(Try it) Scan the records below for the string "through" and return every line where it appears.

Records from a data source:

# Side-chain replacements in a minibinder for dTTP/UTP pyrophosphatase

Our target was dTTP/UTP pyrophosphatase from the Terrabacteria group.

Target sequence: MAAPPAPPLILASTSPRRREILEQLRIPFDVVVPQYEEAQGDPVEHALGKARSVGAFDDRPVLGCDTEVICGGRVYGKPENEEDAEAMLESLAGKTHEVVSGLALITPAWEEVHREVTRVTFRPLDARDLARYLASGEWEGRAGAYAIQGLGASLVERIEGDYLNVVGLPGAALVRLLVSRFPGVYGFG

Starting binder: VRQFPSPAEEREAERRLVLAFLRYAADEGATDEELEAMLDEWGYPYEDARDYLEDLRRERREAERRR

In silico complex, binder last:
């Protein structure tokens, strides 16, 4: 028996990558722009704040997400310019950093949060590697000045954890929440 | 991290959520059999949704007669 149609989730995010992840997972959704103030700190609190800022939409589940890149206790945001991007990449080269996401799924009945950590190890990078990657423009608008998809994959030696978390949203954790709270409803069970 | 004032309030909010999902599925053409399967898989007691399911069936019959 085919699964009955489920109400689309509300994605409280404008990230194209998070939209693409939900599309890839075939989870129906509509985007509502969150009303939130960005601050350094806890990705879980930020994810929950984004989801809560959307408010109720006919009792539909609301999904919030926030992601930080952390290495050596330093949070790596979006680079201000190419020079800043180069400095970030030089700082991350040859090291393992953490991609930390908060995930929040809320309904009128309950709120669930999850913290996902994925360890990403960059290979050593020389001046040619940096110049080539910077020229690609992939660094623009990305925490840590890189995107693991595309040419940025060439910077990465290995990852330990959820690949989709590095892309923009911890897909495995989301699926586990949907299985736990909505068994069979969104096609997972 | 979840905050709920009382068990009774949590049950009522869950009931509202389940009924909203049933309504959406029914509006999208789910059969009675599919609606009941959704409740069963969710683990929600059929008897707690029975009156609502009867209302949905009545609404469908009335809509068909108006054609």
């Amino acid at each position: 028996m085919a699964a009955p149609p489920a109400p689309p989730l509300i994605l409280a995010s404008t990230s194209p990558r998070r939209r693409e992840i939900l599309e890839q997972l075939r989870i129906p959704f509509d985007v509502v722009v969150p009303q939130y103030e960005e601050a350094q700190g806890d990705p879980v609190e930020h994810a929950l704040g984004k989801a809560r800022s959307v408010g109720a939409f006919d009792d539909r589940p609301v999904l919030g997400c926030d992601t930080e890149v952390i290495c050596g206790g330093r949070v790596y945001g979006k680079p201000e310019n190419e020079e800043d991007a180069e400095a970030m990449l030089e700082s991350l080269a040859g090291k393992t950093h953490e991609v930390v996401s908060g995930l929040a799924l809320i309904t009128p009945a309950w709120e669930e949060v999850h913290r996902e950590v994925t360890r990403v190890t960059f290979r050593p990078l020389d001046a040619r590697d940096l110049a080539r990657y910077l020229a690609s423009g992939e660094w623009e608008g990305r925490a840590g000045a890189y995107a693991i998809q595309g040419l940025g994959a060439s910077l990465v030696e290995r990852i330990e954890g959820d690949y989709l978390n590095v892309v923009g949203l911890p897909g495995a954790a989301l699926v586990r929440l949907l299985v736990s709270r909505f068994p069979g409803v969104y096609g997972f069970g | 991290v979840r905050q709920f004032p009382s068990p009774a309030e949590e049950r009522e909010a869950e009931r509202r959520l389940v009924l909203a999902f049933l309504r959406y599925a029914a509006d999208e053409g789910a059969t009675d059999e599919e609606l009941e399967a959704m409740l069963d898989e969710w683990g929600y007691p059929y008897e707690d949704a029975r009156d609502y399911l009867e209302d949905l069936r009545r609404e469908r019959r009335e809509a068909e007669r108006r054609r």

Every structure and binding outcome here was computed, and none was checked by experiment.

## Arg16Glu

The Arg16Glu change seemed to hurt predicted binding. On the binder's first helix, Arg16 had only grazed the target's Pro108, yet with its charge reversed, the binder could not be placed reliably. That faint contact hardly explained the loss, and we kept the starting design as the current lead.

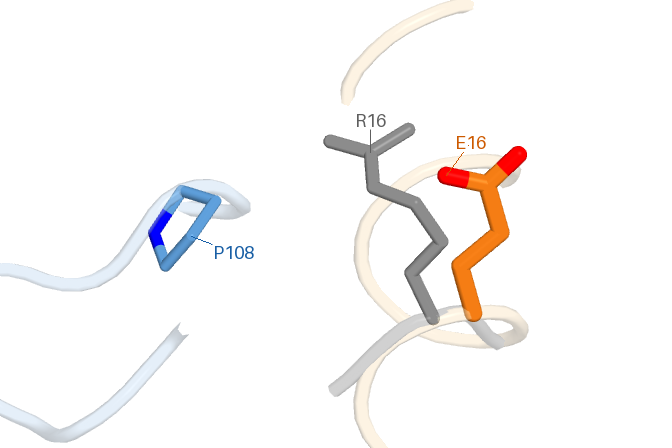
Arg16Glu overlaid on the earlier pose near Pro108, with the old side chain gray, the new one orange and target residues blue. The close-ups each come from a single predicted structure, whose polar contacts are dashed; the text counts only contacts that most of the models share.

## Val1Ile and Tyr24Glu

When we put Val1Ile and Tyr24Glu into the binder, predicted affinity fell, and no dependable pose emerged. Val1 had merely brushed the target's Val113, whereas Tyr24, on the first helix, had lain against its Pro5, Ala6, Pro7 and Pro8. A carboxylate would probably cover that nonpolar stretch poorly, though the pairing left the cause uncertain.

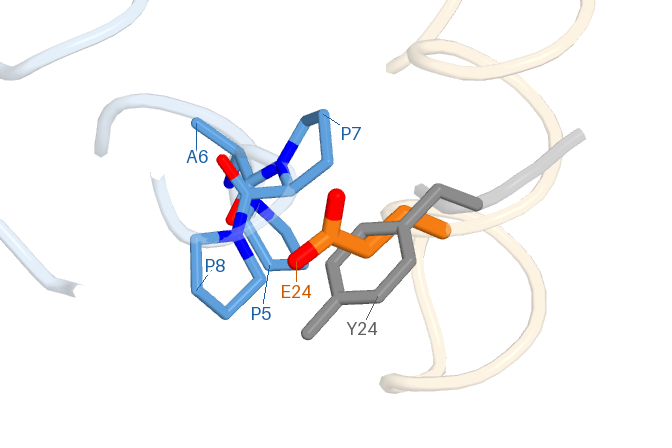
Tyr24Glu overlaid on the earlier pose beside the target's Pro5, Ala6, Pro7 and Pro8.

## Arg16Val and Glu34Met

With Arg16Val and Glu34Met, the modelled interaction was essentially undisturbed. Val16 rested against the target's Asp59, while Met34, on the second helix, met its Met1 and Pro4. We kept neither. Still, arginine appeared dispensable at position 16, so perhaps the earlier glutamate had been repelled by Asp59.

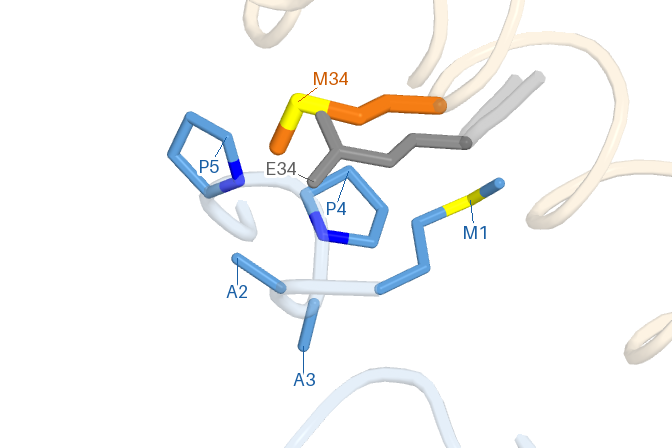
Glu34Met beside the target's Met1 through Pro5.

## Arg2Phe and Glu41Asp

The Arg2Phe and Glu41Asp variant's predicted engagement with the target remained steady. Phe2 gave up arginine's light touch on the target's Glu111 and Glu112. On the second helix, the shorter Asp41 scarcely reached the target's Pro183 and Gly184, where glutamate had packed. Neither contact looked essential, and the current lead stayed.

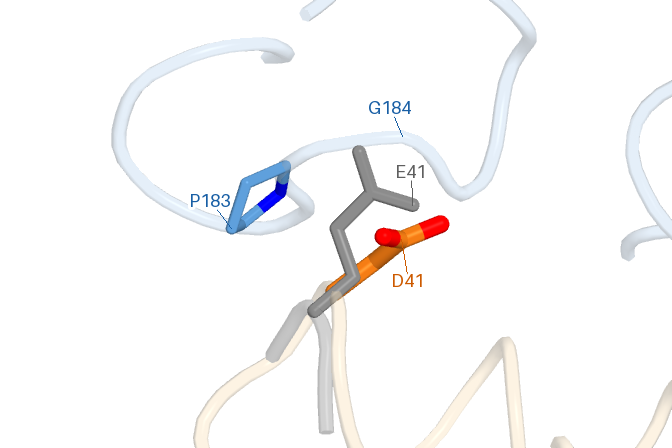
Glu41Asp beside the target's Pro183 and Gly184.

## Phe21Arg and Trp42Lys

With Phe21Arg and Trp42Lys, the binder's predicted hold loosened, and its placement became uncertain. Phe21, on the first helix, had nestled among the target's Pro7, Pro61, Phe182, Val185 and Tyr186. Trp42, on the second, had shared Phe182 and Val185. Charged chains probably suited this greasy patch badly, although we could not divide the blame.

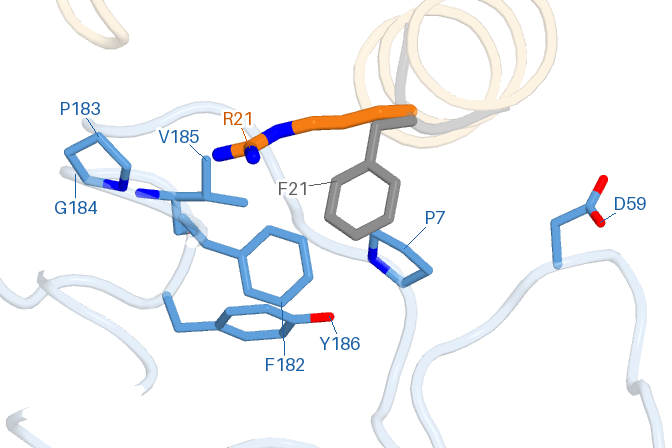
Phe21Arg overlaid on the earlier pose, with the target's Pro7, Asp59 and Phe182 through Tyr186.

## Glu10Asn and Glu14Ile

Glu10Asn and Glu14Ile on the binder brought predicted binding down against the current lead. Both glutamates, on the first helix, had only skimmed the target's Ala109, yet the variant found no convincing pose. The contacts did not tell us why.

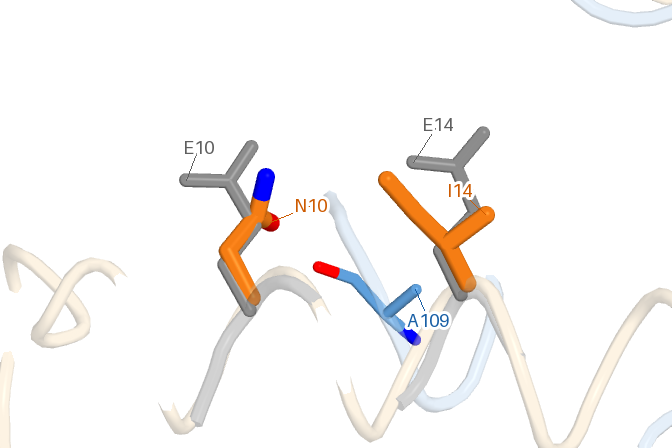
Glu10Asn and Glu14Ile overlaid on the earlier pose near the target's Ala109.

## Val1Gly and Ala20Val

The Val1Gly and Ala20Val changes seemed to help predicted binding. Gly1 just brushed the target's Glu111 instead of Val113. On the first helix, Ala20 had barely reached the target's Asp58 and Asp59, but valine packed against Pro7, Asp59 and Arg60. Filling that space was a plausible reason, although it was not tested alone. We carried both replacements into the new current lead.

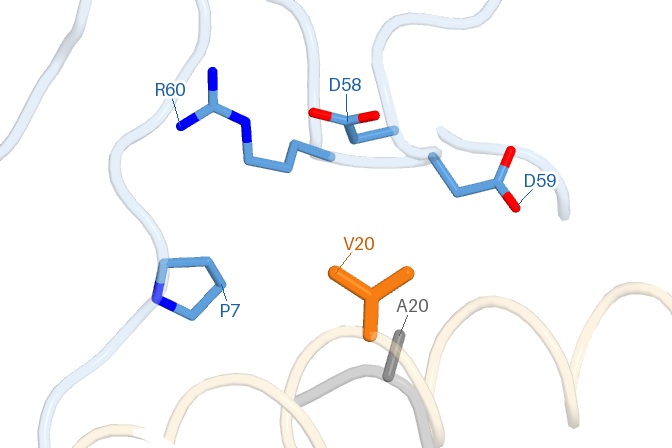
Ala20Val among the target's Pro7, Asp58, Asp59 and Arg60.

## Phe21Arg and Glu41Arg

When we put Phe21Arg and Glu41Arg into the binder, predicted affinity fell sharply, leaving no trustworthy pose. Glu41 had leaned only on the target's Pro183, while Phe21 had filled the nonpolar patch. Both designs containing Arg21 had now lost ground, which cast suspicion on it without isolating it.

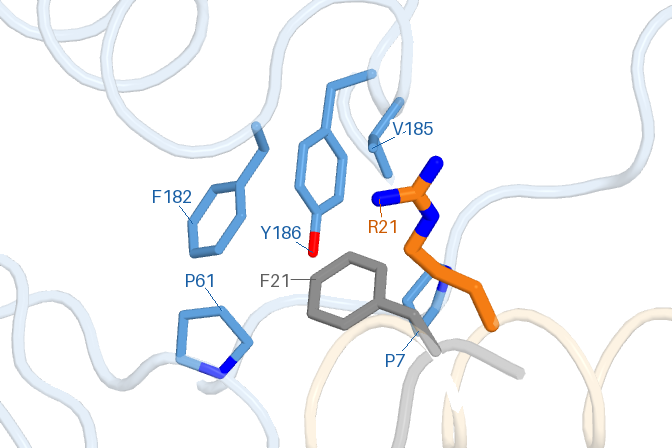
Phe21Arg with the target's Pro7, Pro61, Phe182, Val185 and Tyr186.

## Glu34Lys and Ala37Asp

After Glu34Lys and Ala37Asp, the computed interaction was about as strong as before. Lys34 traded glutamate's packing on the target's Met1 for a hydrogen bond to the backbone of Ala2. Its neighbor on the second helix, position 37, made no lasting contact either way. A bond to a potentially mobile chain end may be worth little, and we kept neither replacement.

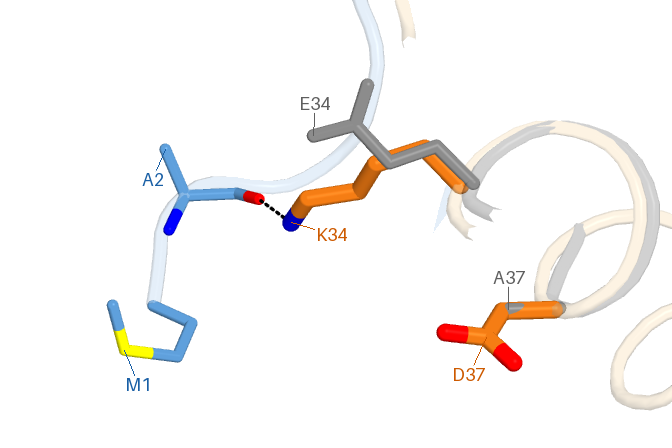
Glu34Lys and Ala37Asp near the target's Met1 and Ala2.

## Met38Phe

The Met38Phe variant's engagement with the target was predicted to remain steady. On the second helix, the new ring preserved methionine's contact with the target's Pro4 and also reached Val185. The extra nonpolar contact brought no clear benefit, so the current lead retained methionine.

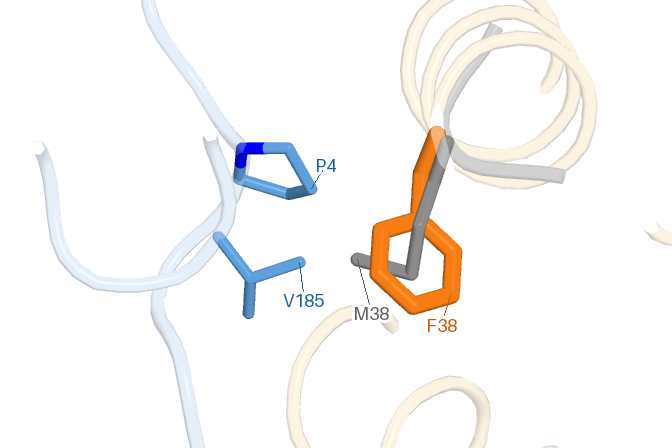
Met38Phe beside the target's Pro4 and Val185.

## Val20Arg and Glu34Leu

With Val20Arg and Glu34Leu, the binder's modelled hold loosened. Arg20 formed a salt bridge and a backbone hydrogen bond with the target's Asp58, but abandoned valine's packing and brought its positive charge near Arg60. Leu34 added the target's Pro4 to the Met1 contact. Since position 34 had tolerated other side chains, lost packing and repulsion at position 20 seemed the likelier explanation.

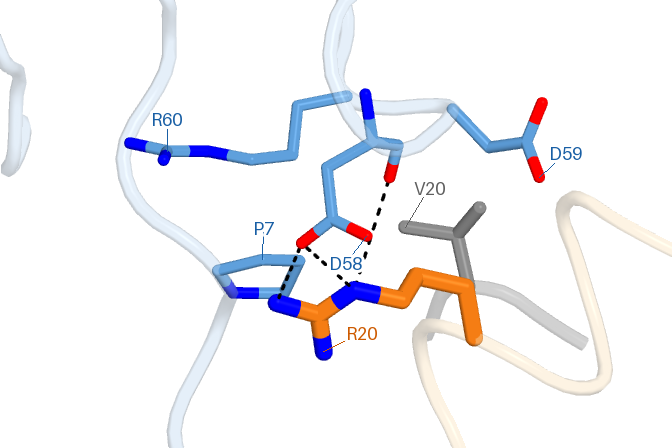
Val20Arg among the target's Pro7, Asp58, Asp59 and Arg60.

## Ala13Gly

(Solution to the problem)
Glu34Met beside the target's Met1 through Pro5.
Phe21Arg overlaid on the earlier pose, with the target's Pro7, Asp59 and Phe182 through Tyr186.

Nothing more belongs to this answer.